Kuhness David, Gruber Alexander, Winkler Robert, Sattelkow Jürgen, Fitzek Harald, Letofsky-Papst Ilse, Kothleitner Gerald, Plank Harald
Christian Doppler Laboratory for Direct-Write Fabrication of 3D Nano-Probes, Institute of Electron Microscopy and Nanoanalysis, Graz University of Technology, 8010 Graz, Austria.
Graz Centre for Electron Microscopy, 8010 Graz, Austria.
ACS Appl Mater Interfaces. 2021 Jan 13;13(1):1178-1191. doi: 10.1021/acsami.0c17030. Epub 2020 Dec 29.
The direct-write fabrication of freestanding nanoantennas for plasmonic applications is a challenging task, as demands for overall morphologies, nanoscale features, and material qualities are very high.
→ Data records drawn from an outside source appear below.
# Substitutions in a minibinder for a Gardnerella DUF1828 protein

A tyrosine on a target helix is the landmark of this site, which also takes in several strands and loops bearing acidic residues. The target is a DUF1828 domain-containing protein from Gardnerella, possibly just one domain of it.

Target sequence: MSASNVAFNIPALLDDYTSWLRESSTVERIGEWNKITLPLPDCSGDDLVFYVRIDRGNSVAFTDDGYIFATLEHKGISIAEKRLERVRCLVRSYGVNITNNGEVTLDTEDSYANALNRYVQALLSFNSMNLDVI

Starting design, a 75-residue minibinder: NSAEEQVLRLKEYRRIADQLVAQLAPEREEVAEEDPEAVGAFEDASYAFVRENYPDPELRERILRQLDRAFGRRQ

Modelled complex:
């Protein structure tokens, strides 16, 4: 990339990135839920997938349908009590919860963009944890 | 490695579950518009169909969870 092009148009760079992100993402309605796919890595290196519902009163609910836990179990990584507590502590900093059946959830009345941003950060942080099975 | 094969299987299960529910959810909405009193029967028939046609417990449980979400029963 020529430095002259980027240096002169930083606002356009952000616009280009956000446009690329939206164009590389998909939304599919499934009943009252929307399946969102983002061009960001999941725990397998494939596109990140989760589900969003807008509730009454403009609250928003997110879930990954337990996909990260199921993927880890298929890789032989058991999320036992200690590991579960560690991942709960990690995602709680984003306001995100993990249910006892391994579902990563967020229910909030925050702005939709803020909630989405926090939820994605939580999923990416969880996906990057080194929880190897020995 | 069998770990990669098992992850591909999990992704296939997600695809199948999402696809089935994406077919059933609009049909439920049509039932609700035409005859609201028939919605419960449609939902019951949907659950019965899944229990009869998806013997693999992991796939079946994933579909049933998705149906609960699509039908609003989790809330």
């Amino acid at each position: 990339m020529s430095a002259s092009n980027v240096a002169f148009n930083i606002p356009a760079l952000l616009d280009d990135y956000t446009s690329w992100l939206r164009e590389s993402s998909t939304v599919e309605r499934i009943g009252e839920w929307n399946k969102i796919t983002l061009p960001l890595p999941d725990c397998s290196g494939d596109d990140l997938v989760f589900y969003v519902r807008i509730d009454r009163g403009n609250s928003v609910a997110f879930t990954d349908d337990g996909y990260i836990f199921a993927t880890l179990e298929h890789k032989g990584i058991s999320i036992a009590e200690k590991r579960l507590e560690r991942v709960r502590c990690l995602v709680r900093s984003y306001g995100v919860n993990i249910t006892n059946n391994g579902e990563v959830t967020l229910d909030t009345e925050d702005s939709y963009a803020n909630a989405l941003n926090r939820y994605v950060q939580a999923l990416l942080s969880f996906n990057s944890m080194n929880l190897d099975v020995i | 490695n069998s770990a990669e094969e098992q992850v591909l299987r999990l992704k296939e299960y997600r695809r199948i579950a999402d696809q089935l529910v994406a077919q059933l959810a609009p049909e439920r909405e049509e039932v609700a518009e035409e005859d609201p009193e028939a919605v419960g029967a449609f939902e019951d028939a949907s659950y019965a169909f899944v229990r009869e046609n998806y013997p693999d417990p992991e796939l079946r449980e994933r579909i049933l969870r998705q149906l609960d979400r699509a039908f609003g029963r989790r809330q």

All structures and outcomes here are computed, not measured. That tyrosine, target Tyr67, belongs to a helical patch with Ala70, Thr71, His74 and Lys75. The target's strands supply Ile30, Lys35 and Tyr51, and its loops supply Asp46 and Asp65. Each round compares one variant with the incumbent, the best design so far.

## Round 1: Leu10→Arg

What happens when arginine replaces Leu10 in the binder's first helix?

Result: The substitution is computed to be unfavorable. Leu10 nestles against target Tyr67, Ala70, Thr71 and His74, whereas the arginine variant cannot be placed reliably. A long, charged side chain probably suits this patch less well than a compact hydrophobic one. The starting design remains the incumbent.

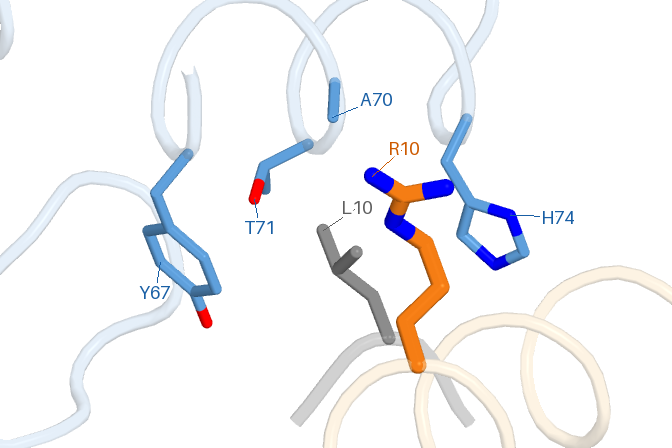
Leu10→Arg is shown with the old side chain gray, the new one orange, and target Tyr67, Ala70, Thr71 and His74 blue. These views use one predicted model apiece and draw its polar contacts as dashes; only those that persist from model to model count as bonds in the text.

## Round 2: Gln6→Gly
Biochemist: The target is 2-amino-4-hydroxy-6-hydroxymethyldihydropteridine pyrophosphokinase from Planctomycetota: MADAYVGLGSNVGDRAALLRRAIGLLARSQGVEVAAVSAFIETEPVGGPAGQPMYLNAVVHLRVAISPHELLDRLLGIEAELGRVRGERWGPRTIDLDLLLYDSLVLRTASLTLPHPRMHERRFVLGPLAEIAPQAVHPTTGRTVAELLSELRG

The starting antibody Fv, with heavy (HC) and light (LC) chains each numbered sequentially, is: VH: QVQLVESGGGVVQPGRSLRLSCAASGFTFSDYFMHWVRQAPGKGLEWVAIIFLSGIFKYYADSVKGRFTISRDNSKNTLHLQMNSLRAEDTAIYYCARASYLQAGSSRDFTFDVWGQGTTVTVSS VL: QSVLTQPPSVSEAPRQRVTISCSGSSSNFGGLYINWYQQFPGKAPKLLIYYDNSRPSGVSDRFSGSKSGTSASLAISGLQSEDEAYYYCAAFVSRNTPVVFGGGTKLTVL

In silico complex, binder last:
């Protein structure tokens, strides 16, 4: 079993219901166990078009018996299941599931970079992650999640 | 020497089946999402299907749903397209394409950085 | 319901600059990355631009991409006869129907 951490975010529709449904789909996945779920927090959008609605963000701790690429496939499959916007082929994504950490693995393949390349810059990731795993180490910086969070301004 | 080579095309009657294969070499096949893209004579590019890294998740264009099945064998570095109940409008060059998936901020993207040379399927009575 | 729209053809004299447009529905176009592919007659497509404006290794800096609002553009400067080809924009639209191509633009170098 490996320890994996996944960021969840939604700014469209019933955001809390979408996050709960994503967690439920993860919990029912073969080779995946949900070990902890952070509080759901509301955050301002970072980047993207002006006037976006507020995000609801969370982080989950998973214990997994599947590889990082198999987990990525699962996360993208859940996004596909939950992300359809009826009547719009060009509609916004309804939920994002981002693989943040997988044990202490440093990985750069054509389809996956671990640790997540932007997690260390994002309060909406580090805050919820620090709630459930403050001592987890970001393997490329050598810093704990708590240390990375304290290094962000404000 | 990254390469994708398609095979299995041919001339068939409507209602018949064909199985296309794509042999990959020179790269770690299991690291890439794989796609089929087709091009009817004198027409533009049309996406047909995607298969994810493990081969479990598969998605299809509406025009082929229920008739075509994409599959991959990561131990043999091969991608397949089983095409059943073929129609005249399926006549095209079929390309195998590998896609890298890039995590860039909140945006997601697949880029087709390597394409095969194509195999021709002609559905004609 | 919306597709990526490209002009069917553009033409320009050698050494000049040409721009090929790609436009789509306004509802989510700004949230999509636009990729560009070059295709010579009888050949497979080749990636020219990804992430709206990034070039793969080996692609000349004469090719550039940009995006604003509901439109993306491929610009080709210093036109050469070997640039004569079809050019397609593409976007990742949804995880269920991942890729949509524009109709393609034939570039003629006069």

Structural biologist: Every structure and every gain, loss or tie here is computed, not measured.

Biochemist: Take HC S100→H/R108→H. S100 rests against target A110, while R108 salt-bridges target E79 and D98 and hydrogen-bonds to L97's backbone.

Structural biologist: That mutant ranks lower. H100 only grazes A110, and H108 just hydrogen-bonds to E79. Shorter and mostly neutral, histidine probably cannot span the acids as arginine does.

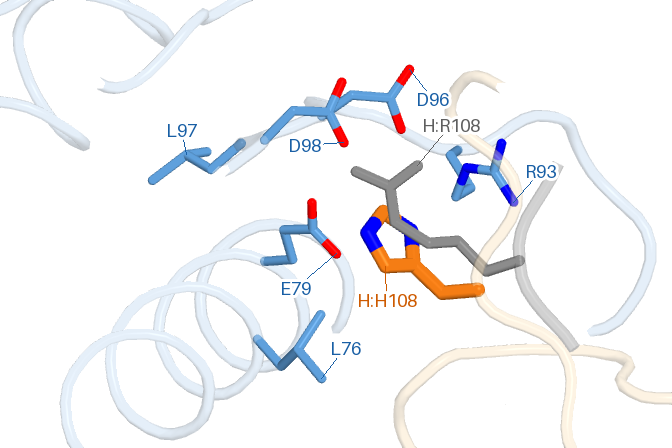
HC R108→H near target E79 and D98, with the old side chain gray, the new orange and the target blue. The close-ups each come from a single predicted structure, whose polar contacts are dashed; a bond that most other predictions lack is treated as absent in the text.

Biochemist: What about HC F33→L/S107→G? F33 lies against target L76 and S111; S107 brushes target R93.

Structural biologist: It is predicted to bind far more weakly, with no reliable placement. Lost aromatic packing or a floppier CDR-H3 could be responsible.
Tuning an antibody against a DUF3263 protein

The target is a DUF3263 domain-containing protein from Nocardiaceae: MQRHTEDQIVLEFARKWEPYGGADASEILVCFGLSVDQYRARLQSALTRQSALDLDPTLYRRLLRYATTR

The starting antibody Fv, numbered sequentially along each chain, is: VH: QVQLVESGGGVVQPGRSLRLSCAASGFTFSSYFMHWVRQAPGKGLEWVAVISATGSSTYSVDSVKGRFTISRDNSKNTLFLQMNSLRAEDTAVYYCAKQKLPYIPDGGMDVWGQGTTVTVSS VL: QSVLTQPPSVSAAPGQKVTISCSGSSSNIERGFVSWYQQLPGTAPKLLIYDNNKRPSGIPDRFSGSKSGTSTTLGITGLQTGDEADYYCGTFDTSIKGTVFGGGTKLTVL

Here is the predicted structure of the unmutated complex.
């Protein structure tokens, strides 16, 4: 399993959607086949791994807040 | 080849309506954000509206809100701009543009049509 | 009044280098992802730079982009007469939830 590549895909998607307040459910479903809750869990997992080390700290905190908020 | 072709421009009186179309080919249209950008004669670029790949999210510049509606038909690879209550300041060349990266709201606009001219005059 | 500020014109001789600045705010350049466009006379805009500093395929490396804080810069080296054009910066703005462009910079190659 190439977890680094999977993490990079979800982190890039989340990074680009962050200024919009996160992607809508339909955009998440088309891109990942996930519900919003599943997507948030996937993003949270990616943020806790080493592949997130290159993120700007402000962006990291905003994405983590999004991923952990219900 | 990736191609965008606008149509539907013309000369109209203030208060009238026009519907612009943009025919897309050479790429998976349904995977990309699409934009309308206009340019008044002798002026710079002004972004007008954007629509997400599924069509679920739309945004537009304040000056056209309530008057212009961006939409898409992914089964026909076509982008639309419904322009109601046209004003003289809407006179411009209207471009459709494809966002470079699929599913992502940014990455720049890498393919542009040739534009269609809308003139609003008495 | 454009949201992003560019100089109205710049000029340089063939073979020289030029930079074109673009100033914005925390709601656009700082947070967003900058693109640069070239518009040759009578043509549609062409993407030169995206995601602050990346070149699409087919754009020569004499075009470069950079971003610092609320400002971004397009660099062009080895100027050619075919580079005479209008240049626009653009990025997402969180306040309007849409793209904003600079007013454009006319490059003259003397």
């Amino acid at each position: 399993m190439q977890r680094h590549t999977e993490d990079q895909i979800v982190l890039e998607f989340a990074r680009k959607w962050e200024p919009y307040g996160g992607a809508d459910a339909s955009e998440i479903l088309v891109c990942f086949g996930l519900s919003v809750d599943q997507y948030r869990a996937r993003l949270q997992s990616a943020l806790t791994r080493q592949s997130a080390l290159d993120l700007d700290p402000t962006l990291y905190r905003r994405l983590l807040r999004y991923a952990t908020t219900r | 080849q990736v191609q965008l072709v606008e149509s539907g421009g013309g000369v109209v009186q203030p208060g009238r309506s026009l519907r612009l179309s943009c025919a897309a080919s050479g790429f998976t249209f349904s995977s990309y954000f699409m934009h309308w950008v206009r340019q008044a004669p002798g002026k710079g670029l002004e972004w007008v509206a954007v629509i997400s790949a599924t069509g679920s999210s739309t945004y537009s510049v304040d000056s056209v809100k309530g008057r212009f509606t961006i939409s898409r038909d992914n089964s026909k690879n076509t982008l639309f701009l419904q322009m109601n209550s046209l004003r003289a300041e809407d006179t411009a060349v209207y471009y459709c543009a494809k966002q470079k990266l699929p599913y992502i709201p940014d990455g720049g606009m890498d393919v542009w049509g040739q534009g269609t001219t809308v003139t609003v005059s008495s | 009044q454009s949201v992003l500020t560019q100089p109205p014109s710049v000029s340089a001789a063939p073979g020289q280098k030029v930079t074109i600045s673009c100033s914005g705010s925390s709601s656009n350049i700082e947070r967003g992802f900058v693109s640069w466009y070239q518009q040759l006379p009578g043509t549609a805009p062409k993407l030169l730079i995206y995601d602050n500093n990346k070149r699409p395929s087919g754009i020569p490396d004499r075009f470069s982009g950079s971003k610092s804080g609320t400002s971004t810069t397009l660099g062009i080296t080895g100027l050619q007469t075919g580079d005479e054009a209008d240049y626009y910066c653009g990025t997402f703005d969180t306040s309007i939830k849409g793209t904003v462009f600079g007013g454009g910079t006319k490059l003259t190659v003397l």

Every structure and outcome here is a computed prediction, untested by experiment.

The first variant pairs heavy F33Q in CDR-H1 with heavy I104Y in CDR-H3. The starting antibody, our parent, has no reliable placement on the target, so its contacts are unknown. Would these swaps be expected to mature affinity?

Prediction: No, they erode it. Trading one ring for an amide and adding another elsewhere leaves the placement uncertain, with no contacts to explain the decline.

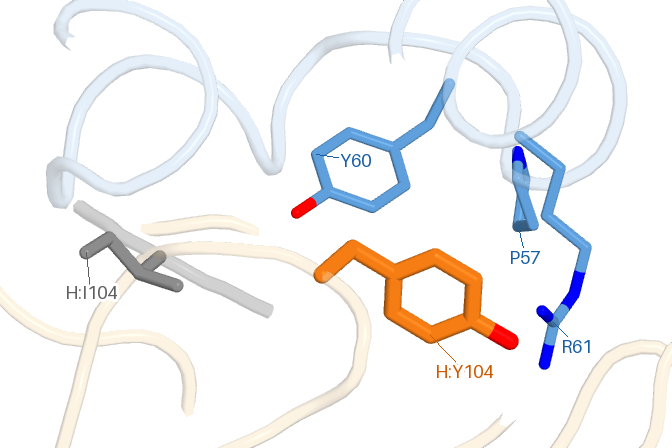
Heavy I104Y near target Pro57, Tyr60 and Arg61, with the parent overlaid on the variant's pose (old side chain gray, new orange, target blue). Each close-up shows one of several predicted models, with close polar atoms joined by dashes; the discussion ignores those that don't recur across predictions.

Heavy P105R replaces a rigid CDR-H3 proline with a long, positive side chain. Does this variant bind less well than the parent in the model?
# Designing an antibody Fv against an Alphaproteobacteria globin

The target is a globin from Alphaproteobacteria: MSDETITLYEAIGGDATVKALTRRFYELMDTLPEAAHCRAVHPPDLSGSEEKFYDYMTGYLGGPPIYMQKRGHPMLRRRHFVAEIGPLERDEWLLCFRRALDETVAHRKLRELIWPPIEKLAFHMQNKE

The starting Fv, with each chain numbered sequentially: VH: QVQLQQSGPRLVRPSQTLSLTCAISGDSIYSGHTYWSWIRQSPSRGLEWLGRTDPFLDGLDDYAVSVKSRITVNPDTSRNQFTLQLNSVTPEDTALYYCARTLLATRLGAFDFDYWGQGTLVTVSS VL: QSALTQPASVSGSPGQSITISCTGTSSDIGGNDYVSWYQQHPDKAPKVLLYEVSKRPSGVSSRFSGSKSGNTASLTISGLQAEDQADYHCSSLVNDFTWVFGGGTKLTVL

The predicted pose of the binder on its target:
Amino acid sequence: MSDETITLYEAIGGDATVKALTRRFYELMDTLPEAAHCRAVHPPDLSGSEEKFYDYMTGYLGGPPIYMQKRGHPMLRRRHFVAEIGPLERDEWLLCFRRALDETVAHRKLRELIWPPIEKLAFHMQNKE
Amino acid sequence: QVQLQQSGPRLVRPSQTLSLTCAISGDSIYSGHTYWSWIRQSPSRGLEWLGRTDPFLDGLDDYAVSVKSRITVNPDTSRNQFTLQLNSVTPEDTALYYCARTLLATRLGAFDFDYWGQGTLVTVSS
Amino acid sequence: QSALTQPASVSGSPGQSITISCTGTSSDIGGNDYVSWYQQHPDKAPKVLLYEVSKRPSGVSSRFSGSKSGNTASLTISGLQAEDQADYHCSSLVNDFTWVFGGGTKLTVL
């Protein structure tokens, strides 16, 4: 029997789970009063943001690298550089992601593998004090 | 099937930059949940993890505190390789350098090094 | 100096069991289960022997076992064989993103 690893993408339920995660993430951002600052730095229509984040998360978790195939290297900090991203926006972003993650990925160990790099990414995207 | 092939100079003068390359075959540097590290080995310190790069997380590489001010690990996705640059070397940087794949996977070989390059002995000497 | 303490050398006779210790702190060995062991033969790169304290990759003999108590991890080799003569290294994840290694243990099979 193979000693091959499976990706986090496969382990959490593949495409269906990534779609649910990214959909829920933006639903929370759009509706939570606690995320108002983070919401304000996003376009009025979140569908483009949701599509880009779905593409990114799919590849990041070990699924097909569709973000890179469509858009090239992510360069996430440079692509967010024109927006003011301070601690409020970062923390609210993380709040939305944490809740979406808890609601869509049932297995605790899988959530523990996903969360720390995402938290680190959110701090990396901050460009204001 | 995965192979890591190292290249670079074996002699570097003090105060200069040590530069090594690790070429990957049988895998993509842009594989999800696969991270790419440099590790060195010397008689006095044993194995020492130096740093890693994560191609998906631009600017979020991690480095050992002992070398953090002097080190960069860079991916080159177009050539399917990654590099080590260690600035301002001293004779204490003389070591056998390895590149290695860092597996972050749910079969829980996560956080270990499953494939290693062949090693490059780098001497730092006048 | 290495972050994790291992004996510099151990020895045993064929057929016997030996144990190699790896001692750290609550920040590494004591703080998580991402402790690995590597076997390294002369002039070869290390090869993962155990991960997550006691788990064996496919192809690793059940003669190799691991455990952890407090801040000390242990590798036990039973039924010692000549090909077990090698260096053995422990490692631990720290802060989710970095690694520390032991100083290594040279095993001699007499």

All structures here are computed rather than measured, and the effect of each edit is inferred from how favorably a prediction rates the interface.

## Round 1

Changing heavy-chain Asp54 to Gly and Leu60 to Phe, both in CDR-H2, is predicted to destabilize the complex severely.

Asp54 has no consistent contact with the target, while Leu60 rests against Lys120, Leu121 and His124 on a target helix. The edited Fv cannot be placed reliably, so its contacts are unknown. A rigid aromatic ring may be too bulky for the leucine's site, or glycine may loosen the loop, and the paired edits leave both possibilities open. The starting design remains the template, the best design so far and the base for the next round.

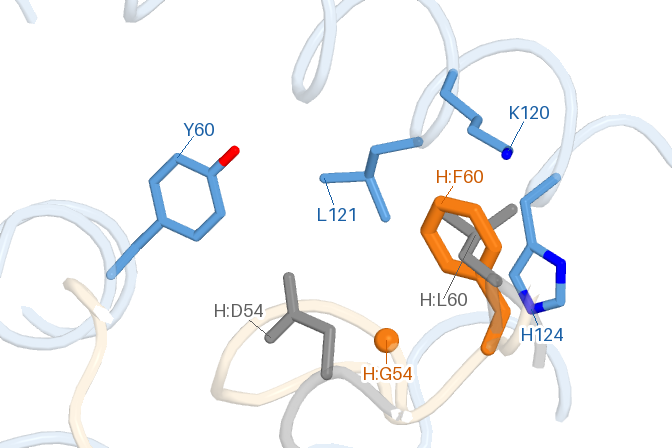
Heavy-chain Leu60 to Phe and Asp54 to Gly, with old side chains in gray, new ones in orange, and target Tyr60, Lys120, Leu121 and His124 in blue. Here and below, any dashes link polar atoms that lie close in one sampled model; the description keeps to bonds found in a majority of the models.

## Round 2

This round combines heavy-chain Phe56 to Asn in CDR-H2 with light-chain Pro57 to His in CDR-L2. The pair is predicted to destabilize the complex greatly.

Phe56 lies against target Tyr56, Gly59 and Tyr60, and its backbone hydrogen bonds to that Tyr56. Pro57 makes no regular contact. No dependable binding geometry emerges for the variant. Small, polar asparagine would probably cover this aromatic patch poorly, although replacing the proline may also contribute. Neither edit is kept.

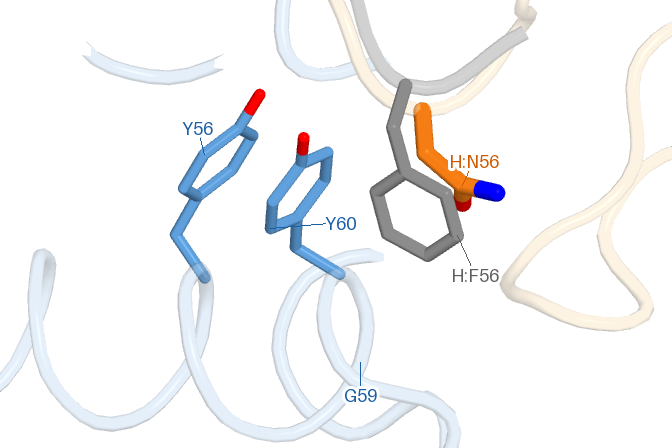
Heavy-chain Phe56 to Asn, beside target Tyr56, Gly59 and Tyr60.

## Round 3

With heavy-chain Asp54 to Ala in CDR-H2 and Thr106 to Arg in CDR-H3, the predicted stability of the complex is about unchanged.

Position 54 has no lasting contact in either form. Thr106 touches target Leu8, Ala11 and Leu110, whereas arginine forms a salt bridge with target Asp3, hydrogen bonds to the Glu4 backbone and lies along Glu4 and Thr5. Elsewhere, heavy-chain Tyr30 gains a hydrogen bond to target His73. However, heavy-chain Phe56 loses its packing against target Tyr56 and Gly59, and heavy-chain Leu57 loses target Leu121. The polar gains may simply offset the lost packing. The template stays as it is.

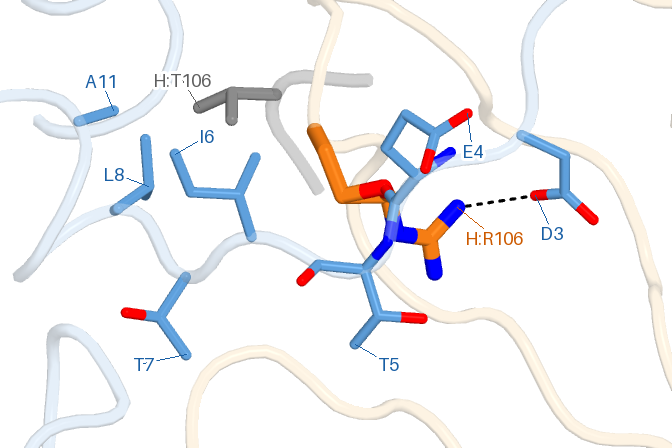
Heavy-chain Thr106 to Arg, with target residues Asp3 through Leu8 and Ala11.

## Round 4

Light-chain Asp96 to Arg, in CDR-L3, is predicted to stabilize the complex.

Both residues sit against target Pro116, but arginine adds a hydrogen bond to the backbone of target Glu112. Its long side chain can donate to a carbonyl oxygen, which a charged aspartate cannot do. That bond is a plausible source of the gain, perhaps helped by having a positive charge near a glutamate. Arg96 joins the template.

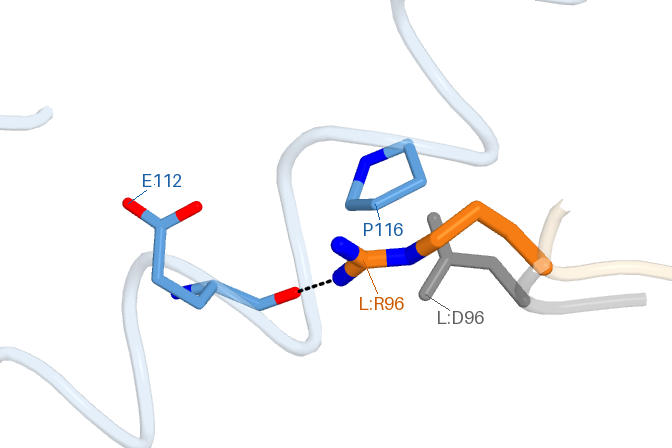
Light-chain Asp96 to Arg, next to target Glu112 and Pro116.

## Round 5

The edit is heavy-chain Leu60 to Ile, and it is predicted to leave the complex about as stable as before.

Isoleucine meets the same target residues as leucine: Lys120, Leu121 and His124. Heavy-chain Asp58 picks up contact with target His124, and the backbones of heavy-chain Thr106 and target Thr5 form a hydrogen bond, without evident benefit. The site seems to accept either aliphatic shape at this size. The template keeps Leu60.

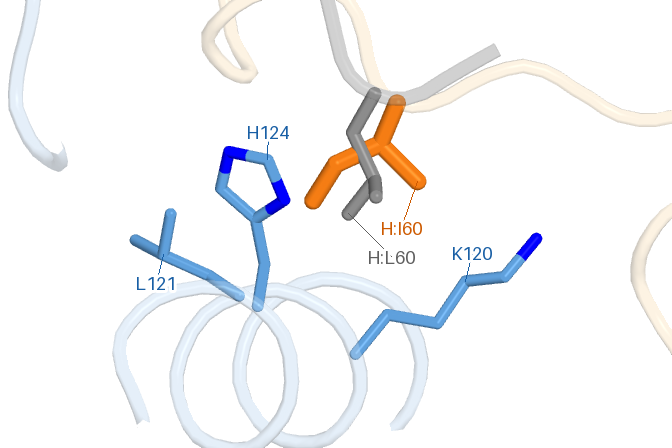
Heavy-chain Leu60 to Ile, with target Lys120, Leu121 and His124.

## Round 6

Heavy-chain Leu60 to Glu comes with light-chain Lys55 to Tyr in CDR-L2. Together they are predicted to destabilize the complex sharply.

Within the small pool of capable technologies, three-dimensional (3D) nanoprinting via focused electron beam-induced deposition (FEBID) is a promising candidate due to its design flexibility. As FEBID materials notoriously suffer from high carbon contents, the chemical postgrowth transfer into pure metals is indispensably needed, which can severely harm or even destroy FEBID-based 3D nanoarchitectures. Following this challenge, we first dissect FEBID growth characteristics and then combine individual advantages by an advanced patterning approach. This allows the direct-write fabrication of high-fidelity shapes with nanoscale features in the sub-10 nm range, which allow a shape-stable chemical transfer into plasmonically active Au nanoantennas. The here-introduced strategy is a generic approach toward more complex 3D architectures for future applications in the field of 3D plasmonics.
用于等离子体应用的独立式纳米天线的直写制造是一项具有挑战性的任务,因为对整体形态、纳米级特征和材料质量的要求非常高。在少数可行的技术中,通过聚焦电子束诱导沉积(FEBID)进行的三维(3D)纳米打印因其设计灵活性而成为一个有前途的候选技术。由于FEBID材料的碳含量 notoriously 很高,因此将化学后生长转移到纯金属中是必不可少的,但这可能会严重损害甚至破坏基于FEBID的3D纳米结构。面对这一挑战,我们首先剖析FEBID的生长特性,然后通过先进的图案化方法结合各自的优点。这使得能够直接制造出具有亚10纳米范围内纳米级特征的高保真形状,从而实现向等离子体活性金纳米天线的形状稳定化学转移。本文介绍的策略是一种通用方法,可用于制造更复杂的3D结构,以用于未来3D等离子体领域的应用。 (注:“notoriously”此处翻译为“众所周知地、 notoriously”,感觉原文这个词在这里表述有点奇怪,但按要求保留原文翻译了。)